Впрочем, именно в постель он в итоге её и не потащил.

— И как часто ты бываешь дома у мужчин, которые сливают тебе инфу? — внезапно спросил он.

— Ну, всякое бывает, — парировала Корра, понимая, что откровенностью только сделает себе хуже. И огрызнулась в ответ:

— А ты часто сливаешь информацию, которой не вправе распоряжаться?

— А кто тебе сказал, что я не вправе? — парировал он, но немного быстрее, чем следовало, и Корра поняла, что попала в точку.

— А знаешь, что бывает с маленькими глупыми девочками, которые месяцами флиртуют со взрослыми мужчинами? — спросил он еле слышно. Когда до неё дошёл смысл фразы, воздуха перестало хватать. Сачч знал, какими фразами возбуждать женщин — этот незамысловатый и пусть даже пошловатый вопрос подействовал лучше любых предварительных ласк.

С тихим стоном она сдалась, позволила сжать рукой волосы до лёгкой боли, поднять, словно куклу, грубо целовать. Никогда прежде её не целовали так жёстко, и это не доставляло особого удовольствия — резкое вторжение языка в рот и тут же бегство, как будто ему самому это не доставляло удовольствия.

Но в тот момент само осознание, что он с ней и целует её — любым способом — доставляло ей удовольствие. Бедная девочка с самооценкой около нуля не имела никаких шансов не стать потехой для его самолюбия.

— Сколько раз ты думала об этом? — спросил он и почти тут же хорошенько шлёпнул за попытку не отвечать.
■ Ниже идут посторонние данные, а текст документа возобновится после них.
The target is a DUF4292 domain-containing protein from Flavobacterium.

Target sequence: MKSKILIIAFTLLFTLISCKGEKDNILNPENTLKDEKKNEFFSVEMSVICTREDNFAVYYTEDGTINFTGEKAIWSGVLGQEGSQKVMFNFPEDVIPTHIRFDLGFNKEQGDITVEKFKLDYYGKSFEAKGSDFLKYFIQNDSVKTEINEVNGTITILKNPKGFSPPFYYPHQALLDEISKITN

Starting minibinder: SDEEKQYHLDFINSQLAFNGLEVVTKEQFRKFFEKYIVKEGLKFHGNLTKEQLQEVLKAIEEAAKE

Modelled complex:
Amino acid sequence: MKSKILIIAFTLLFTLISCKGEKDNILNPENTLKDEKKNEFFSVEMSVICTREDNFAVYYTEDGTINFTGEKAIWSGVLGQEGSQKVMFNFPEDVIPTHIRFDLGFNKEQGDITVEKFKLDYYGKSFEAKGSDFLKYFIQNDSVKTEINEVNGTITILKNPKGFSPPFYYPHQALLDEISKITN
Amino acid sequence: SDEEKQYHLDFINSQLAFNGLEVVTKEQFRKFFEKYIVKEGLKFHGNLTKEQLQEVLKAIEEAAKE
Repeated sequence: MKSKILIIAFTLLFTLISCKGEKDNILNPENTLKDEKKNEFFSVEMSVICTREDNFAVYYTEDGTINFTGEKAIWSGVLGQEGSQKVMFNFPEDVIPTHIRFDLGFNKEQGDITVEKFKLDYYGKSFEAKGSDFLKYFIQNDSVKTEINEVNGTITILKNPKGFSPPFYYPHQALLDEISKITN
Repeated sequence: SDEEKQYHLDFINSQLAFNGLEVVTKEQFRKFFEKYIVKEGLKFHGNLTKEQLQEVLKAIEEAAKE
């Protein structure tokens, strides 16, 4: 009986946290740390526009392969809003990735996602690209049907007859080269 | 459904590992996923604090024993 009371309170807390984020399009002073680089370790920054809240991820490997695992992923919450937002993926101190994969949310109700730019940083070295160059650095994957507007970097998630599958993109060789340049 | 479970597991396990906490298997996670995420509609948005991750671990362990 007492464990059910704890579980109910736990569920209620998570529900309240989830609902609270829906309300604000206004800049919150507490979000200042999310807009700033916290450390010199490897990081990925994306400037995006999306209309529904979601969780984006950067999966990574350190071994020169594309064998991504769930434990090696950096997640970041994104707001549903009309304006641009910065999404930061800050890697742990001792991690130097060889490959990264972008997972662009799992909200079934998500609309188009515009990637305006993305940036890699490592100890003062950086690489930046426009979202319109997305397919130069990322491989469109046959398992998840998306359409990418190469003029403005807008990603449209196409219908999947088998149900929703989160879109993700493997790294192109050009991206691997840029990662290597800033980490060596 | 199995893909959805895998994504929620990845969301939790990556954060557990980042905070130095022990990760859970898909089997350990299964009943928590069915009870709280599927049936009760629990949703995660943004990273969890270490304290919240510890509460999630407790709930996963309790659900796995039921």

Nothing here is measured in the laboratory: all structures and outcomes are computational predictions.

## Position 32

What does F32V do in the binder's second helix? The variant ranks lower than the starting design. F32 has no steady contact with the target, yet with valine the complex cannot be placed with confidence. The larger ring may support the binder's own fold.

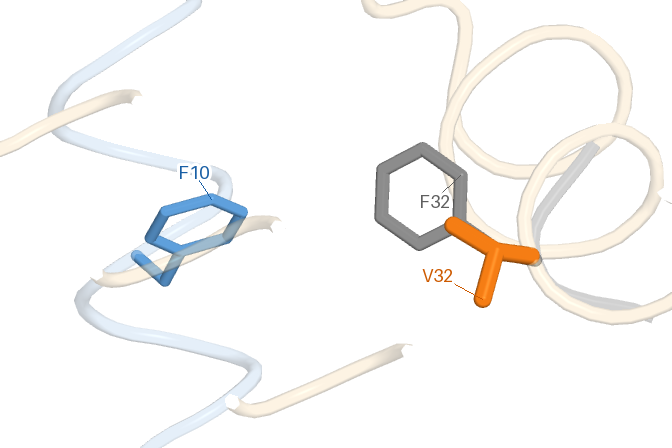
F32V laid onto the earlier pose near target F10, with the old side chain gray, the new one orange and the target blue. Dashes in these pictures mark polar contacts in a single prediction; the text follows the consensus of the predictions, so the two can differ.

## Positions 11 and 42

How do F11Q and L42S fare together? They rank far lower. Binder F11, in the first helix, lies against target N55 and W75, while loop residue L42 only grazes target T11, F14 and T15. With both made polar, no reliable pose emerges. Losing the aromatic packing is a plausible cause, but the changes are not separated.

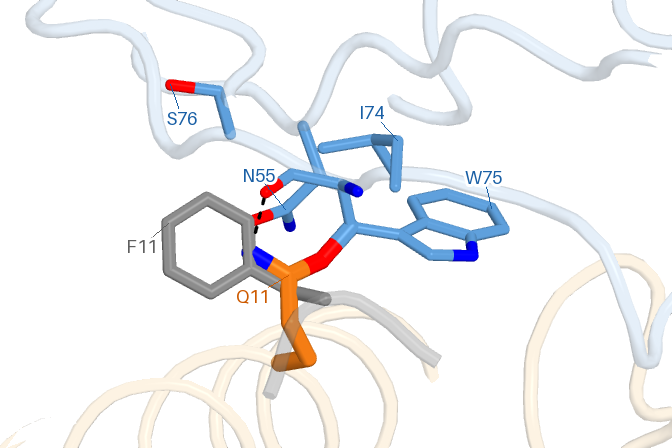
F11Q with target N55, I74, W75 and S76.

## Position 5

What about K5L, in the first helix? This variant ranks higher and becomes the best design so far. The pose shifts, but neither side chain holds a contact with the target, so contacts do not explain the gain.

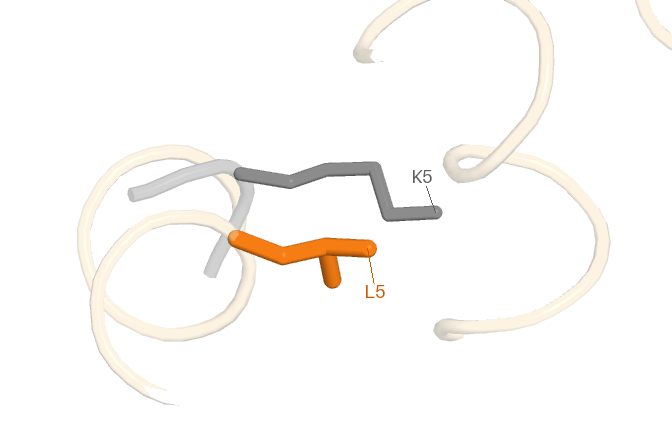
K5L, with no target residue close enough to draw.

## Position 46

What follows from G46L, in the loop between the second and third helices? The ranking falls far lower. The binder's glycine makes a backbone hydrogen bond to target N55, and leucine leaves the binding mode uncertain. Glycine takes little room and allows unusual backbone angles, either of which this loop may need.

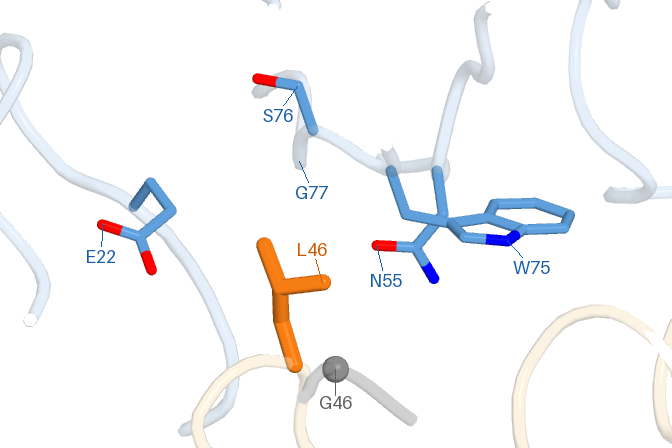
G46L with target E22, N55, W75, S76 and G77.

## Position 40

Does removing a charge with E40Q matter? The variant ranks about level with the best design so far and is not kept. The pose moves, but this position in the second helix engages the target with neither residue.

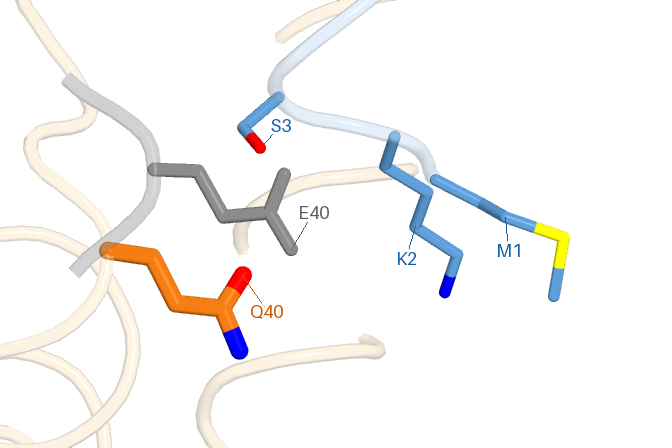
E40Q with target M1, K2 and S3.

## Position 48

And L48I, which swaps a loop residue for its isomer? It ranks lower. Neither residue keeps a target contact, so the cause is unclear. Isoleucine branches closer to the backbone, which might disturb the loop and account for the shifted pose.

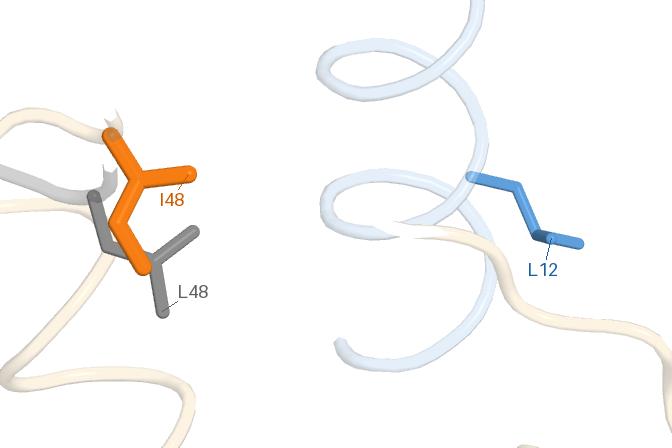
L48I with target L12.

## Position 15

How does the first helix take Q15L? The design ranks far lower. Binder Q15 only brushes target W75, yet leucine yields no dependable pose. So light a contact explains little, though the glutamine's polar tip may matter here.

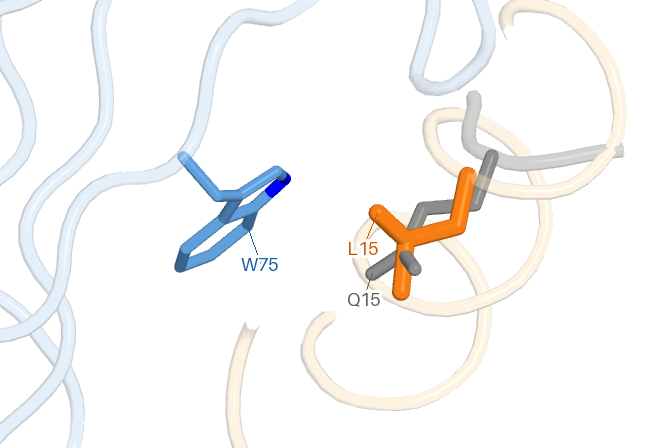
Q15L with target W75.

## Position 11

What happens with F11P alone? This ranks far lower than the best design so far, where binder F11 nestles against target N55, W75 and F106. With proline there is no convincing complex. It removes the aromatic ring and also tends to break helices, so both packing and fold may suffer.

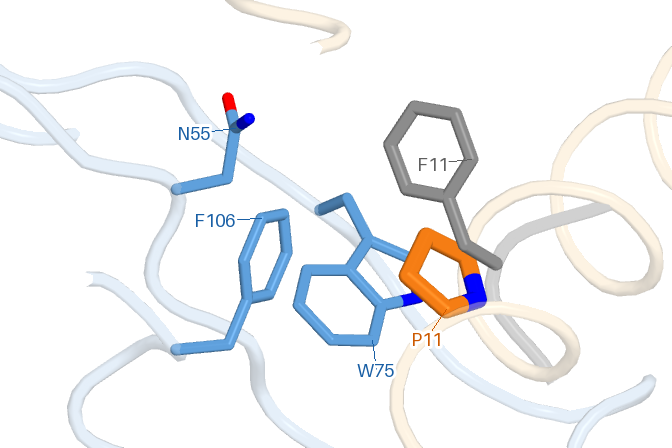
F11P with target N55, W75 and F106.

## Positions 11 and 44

А потом ещё и ещё, требуя ответа

— Не знаю, — пребывая в замешательстве и страхе, она почти кричала, пытаясь избежать не столько ударов, сколько грубого психического насилия. Но он лишь начинал развлекаться, и сразу затем заставил её просить о продолжении.

Она попросила. Её запутанное, шокированное сознание предпочло воспринять это как эротическую игру. Но от быстрого, жесткого секса на кухне, напоминающего насилие, удовольствия она не получила.

И тогда Сачч нанёс самый мощный и самый жестокий удар: он вновь стал нежным, завернул её в плед, отпаивал вином, пока она не доверилась ему снова, начиная улыбаться.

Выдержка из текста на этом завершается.